Le contexte est tendu pour les géants du streaming. En début d’année dernière, Netflix a perdu des abonnés. La faute notamment à une concurrence toujours plus féroce. L’offre est foisonnante. Et s’ajoutent les FAST channels (Free Ad-supported TV). Ces plates-formes gratuites, uniquement financées par la publicité, grignotent des parts de marché.
Pour attirer le chaland, les productions sont de plus en plus coûteuses. Amazon va débourser plus d’un milliard de dollars pour 5 saisons du Seigneur des anneaux: les Anneaux de pouvoir. De même, un seul épisode de House of the Dragon coûterait aux alentours de 20 millions à HBO.
Pour trouver de nouveaux abonnés et des revenus supplémentaires, Netflix, Amazon ou Disney proposent petit à petit des abonnements mensuels moins chers de quelques francs, mais avec de la publicité.
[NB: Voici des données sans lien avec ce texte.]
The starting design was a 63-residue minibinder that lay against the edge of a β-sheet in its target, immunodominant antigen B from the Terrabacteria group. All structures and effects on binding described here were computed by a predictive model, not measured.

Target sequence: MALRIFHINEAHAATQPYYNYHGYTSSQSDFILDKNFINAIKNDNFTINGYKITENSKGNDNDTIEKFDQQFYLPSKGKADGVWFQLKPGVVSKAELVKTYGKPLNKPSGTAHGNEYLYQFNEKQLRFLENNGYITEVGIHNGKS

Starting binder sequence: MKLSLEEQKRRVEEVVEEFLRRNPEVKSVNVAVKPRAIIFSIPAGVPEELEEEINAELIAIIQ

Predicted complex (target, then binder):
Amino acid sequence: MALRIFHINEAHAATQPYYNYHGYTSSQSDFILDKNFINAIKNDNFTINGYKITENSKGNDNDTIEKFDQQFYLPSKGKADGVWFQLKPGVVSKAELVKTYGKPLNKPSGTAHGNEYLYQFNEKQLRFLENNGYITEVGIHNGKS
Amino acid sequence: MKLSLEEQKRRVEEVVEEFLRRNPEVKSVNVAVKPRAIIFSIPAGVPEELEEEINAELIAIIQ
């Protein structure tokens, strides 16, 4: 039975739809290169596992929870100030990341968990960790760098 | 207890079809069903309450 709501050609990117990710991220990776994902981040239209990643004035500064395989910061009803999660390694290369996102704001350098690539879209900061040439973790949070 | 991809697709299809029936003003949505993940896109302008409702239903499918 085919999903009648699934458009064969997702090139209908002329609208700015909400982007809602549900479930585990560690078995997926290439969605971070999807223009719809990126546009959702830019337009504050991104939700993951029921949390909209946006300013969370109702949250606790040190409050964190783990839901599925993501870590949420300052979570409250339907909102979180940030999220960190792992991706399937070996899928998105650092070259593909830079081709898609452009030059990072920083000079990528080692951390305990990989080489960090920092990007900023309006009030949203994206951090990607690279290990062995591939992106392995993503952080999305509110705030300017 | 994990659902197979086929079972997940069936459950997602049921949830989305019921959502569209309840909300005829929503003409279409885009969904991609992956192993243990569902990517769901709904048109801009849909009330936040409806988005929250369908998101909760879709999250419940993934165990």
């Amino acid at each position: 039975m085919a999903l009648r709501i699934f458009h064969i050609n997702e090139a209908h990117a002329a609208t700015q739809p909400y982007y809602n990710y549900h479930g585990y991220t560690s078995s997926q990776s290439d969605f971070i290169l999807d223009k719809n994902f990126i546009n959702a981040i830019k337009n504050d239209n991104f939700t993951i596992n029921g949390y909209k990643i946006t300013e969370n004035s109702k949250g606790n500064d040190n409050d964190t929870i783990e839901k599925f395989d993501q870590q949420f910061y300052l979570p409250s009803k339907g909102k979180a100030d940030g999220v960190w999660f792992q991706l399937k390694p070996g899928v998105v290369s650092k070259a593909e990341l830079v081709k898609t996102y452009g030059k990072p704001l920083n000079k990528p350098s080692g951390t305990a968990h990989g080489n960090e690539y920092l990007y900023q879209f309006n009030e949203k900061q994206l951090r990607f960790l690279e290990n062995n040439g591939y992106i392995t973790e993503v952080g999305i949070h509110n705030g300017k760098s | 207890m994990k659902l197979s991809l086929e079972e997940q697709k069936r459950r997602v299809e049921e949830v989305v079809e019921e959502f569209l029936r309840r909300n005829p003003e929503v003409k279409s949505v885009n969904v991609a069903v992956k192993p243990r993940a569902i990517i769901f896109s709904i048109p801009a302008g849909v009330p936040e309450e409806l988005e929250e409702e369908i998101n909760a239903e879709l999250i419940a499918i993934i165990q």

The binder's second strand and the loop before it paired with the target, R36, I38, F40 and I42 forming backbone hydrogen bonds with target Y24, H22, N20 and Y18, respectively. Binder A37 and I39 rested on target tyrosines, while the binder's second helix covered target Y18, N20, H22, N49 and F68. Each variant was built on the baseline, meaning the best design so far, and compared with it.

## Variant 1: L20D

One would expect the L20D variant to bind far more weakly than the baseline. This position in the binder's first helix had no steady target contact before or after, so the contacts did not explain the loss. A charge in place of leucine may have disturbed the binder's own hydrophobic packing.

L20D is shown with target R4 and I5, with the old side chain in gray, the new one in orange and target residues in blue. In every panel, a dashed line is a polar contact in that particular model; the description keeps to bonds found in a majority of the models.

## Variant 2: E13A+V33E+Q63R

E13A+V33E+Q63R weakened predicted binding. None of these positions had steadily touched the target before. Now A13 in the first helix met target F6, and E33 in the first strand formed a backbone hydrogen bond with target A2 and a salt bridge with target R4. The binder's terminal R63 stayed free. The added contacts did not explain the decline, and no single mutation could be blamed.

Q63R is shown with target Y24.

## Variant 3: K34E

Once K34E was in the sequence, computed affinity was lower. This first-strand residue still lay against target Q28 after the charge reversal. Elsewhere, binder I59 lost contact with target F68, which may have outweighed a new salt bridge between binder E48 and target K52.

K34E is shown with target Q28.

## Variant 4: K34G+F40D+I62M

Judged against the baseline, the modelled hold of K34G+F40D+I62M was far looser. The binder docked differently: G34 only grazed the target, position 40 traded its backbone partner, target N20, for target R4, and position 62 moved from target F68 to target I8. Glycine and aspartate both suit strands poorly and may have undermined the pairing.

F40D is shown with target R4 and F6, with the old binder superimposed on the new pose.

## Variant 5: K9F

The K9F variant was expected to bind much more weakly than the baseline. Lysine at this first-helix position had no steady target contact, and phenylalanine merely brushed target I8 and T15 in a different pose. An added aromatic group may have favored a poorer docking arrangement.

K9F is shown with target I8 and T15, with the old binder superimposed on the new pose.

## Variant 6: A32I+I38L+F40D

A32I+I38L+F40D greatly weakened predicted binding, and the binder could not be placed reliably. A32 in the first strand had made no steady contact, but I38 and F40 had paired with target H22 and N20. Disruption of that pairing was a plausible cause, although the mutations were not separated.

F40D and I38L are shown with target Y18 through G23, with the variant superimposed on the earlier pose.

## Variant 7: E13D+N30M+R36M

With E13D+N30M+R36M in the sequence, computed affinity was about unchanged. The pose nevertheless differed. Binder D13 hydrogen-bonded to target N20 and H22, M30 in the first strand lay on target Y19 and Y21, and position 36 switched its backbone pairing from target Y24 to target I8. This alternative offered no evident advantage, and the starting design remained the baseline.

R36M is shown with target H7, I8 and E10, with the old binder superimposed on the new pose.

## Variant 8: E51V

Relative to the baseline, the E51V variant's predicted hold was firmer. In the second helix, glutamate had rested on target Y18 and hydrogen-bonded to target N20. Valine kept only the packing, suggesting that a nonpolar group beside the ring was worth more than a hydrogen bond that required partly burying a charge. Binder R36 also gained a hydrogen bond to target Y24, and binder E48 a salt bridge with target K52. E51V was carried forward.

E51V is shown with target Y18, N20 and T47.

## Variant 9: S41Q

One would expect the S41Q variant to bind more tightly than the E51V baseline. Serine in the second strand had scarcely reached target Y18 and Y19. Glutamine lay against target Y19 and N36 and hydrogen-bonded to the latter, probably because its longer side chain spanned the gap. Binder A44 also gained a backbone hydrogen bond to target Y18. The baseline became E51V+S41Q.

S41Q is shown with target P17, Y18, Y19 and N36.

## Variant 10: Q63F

Et pas n’importe quelle publicité, mais une réclame ciblée, dont les algorithmes tournent à plein régime. Dans ce secteur, Disney a désormais entre ses mains une véritable machine de guerre, bourrée d’innovations.
De la pub au bon moment
L’objectif est de comprendre les nouveaux comportements des spectateurs qui ne regardent que des vidéos à la demande. Disney teste plusieurs façons de mieux intégrer les publicités.
En vrac, des publicités qui démarrent uniquement quand le spectateur met son film sur pause, des messages qui arrivent sur le 2ème écran - votre téléphone - ou des annonces évolutives dédiées aux binge-watchers, les ogres qui enchaînent les épisodes d’une même série.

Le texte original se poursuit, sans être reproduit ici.